No, non è stato il pugno tedesco a unificare l'Europa. É stato il cuore italiano.

[Applausi]

I tedeschi hanno sempre scelto la forza contro l'uomo, e non hanno mai creduto nella forza dell'uomo.
E tra l'altro, come avrei detto da bambino, Dante a Goethe gli sputa in faccia. Non c'è paragone.

[Risate]

Ed è per questo che siamo qui oggi.

Siamo qui per celebrare l'Europa, unita, non dall'odio, non dalla conquista, ma dall'accoglienza, dall'amore fraterno.

Trent'anni fa l'Italia ha fatto sua questa tragedia, usandola come fondamento della sua stessa rinascita. Non è stato semplice. Ma ce l'abbiamo fatta.

L'Italia si era perduta, come quel bambino, sentiva che le cose le accadevano, ma non sapeva come e cosa fare. Ma ha seguito il suo istinto di civiltà e si è ritrovata.

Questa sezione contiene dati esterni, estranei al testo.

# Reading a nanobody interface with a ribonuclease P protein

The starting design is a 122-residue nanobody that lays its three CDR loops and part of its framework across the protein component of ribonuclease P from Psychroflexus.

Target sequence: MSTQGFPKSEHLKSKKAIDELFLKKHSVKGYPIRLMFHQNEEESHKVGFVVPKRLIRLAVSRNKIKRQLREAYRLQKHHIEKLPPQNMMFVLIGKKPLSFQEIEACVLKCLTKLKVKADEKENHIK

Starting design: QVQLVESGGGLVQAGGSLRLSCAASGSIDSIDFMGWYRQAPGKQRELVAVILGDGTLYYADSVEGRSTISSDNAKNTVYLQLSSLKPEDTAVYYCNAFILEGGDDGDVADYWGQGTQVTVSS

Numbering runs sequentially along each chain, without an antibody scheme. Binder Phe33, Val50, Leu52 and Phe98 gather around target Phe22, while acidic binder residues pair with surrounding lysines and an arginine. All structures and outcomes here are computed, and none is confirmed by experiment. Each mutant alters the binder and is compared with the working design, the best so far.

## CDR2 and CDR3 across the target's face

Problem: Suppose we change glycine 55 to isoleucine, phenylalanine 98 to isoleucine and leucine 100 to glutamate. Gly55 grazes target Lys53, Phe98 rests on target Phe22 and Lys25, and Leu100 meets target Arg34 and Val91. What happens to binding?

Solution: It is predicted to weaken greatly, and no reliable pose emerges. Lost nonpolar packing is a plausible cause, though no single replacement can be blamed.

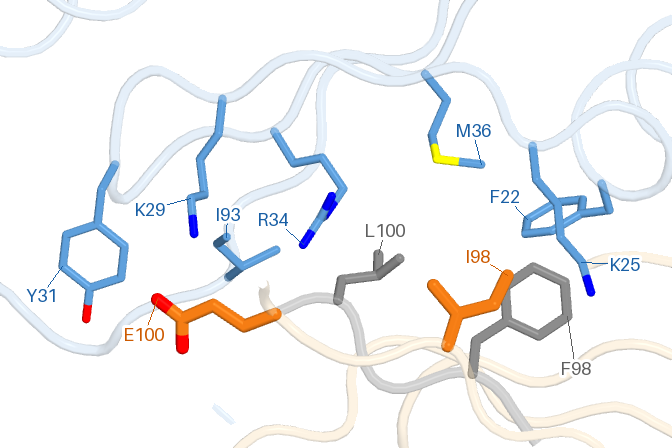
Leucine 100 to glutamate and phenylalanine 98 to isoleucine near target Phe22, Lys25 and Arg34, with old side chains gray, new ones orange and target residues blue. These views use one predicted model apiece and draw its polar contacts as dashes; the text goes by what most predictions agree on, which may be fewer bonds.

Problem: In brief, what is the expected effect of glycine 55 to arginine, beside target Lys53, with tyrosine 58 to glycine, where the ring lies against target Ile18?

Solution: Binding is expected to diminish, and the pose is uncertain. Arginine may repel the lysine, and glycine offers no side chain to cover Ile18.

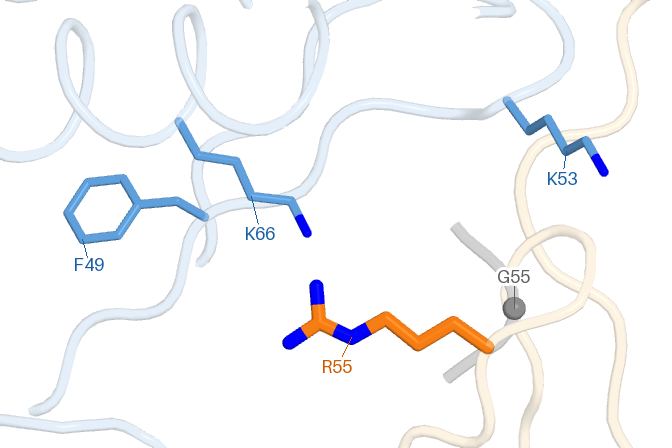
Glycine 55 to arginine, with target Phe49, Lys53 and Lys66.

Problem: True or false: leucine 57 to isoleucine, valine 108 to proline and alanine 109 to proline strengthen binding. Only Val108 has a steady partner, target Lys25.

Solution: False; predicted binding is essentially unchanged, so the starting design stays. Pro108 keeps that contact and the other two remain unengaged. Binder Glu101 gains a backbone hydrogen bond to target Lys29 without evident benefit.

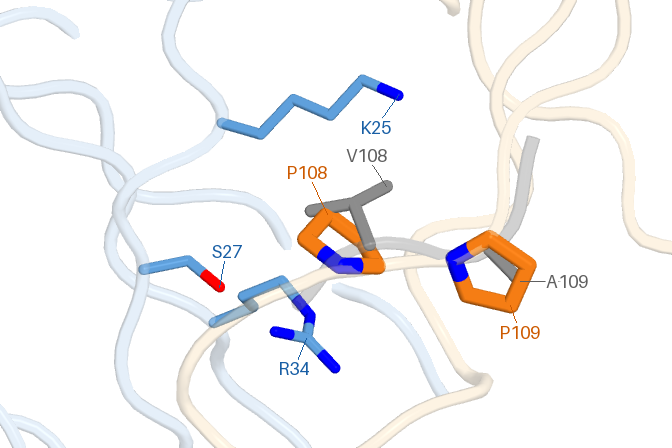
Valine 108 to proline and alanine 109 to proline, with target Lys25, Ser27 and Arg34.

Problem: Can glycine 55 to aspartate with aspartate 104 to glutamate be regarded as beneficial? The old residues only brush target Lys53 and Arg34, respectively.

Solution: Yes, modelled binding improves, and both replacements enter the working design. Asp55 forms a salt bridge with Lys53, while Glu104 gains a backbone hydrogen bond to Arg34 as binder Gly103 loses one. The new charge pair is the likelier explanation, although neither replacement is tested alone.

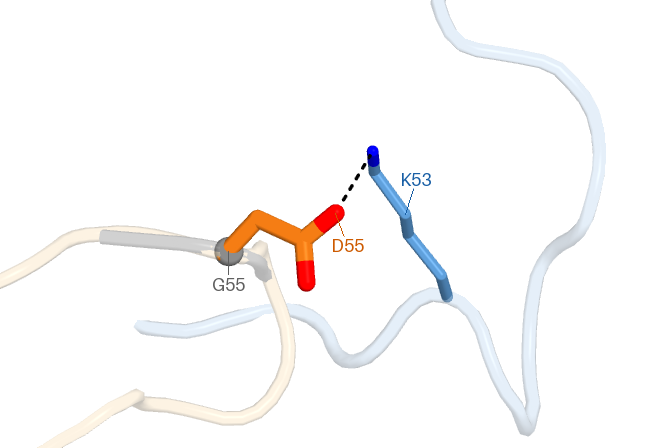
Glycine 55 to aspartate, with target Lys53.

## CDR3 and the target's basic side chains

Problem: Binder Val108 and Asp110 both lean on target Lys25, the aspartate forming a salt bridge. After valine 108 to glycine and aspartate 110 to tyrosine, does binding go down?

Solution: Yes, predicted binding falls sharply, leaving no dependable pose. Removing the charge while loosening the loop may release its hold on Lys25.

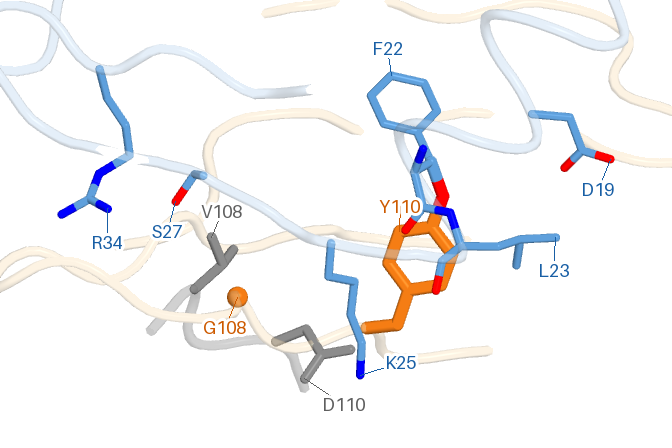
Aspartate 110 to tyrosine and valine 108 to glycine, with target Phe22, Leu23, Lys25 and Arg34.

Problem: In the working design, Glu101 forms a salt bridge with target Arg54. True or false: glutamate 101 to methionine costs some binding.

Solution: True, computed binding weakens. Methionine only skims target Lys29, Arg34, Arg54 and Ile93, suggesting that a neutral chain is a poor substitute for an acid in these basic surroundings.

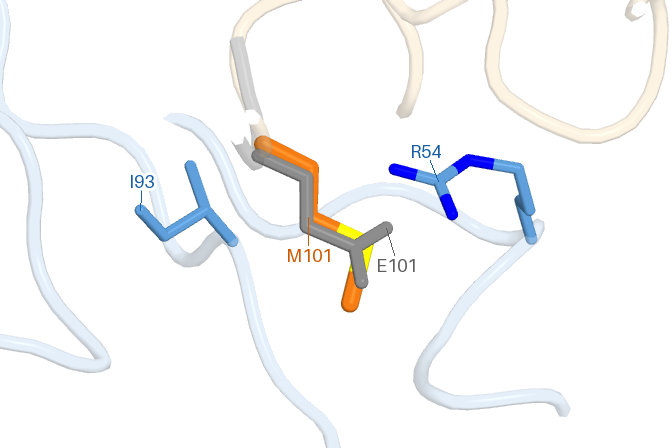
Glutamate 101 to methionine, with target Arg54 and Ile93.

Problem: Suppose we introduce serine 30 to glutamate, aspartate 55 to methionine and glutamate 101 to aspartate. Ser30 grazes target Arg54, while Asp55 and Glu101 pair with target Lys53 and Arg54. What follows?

Io sono morto quel giorno, ma l'Italia ha dato una nuova vita a me e a sé stessa.

Ha deciso che poteva fare qualcosa, per dare un senso alla tragedia, e lo ha fatto.

Ha ritrovato la fiducia ed ha cambiato la storia d'Europa.

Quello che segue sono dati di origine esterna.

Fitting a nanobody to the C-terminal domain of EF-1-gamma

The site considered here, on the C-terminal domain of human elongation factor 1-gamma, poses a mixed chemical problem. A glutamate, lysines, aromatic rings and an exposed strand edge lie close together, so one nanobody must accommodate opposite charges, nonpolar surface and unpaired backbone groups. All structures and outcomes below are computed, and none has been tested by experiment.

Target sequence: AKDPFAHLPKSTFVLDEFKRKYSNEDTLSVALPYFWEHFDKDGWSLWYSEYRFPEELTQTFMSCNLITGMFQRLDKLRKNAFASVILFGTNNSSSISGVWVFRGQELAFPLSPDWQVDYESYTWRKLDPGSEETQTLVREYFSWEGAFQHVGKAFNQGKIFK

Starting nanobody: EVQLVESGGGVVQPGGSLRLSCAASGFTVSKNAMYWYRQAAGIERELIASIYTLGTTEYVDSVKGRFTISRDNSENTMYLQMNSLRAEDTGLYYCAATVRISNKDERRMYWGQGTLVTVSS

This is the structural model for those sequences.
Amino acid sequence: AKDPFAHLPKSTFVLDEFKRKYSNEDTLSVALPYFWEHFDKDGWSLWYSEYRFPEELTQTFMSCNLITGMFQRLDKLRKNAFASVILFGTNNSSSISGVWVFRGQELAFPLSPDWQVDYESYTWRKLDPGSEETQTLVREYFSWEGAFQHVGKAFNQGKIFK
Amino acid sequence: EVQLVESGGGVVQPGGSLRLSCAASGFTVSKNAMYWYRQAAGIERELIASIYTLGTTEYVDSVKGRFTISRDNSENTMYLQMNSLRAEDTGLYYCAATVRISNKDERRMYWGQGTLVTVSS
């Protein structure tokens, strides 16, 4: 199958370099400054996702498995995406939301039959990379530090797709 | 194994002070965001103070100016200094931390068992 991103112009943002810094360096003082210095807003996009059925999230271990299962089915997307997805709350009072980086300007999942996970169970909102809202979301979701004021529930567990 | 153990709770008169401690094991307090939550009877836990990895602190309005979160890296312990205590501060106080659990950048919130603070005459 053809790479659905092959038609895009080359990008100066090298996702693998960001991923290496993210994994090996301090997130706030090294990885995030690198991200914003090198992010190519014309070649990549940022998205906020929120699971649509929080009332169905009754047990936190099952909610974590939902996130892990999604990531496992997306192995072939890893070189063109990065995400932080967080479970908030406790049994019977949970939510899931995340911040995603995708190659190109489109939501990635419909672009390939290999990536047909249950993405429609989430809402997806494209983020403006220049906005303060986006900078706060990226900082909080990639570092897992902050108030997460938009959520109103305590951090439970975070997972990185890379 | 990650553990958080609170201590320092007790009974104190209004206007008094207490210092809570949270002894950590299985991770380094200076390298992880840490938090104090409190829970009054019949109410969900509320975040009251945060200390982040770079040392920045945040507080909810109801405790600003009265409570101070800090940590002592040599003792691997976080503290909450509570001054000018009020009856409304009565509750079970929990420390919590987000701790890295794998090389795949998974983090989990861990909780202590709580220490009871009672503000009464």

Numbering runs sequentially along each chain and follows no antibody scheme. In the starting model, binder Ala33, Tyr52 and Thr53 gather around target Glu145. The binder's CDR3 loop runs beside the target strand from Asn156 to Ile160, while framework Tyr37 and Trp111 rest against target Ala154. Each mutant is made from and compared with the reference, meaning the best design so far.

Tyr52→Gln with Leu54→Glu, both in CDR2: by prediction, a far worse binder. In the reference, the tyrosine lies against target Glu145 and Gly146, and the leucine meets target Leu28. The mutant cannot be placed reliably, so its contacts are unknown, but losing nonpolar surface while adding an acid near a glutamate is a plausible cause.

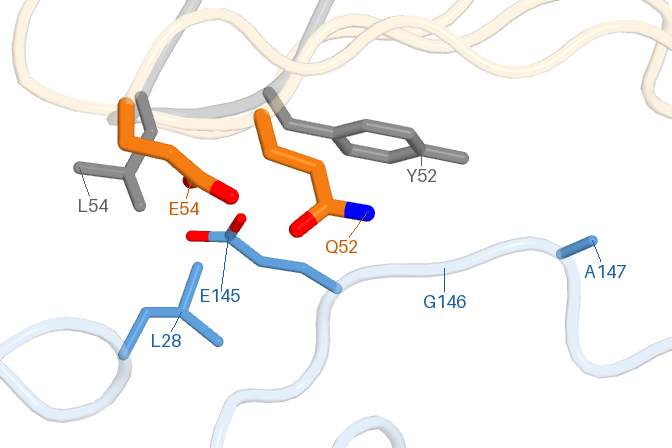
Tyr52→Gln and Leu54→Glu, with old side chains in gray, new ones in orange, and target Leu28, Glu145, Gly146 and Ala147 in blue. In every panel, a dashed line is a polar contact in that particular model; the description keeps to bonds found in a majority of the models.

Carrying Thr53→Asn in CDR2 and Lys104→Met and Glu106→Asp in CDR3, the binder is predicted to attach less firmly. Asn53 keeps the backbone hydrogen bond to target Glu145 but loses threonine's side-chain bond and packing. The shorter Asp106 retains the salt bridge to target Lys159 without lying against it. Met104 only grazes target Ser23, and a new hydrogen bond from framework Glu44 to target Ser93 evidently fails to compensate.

E dalle piccole occasioni, dalle cose che ci capitano, che si fanno le sorti di una nazione.
L'Italia in quei giorni di lutto decise di reagire.

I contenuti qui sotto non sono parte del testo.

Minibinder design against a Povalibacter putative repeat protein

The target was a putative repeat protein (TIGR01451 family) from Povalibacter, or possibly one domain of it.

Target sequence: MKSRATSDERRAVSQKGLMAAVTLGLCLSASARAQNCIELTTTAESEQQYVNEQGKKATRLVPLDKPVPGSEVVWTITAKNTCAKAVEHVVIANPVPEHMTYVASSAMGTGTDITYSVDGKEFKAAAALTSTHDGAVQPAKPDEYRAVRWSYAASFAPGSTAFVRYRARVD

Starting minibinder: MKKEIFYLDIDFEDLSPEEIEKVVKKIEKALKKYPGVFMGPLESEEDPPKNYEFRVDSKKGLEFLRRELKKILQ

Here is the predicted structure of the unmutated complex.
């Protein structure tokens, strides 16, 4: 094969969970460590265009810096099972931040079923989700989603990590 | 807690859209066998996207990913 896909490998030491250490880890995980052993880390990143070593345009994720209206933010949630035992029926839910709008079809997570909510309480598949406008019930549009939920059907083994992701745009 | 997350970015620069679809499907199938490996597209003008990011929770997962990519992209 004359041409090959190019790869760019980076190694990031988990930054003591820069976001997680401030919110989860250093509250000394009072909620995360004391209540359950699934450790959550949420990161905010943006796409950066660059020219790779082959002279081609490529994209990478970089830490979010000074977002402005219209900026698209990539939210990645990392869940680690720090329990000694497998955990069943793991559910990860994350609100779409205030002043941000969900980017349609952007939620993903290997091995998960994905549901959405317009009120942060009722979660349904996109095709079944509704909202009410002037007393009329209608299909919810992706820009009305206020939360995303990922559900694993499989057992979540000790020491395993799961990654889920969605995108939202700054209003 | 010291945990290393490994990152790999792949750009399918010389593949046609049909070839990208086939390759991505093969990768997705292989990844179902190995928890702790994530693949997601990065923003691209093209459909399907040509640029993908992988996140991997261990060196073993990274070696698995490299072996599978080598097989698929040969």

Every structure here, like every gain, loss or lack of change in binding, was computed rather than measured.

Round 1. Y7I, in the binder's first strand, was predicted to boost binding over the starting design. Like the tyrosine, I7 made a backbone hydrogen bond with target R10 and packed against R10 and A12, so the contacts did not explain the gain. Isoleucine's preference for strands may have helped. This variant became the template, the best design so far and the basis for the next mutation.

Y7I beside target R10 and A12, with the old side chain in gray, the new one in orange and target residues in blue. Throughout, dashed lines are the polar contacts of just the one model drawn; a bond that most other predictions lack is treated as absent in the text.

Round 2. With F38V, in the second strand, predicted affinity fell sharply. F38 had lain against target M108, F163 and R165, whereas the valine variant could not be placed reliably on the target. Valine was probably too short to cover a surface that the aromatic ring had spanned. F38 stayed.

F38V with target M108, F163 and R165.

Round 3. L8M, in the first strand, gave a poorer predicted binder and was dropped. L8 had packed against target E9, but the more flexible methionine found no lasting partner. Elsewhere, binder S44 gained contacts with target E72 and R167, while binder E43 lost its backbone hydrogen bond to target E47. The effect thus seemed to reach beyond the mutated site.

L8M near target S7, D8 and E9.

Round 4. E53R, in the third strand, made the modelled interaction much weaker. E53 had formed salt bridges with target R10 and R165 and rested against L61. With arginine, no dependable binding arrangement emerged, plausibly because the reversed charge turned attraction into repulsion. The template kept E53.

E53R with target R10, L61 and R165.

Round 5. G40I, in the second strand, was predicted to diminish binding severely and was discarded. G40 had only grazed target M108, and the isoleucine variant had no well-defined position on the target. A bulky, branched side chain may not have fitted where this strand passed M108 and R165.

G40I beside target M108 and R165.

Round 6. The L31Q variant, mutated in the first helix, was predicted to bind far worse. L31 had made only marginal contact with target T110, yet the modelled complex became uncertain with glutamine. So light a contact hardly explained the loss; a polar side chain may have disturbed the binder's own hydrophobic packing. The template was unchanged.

E quindi oggi noi non piangiamo gli uomini che sono morti, ma celebriamo quelli che hanno potuto vivere. E questo il senso del commemorare le tragedie, non ricordare chi non c'è più o cosa sarebbe potuto essere, piuttosto è ricordare ciò che ci ha fatto continuare a vivere.

[Applausi]

O come direbbe mia madre, le cose brutte accadono, le cose belle le creiamo noi.


Un classico esempio di scrittura catartica, scritto dopo il primo famigerato naufragio degli immigrati. Si può discutere finché si vuole di cause e conseguenze politiche, che devono andare oltre la compassione. Ma non credo nessuno pensi sia male sentirsi semplicemente tristi.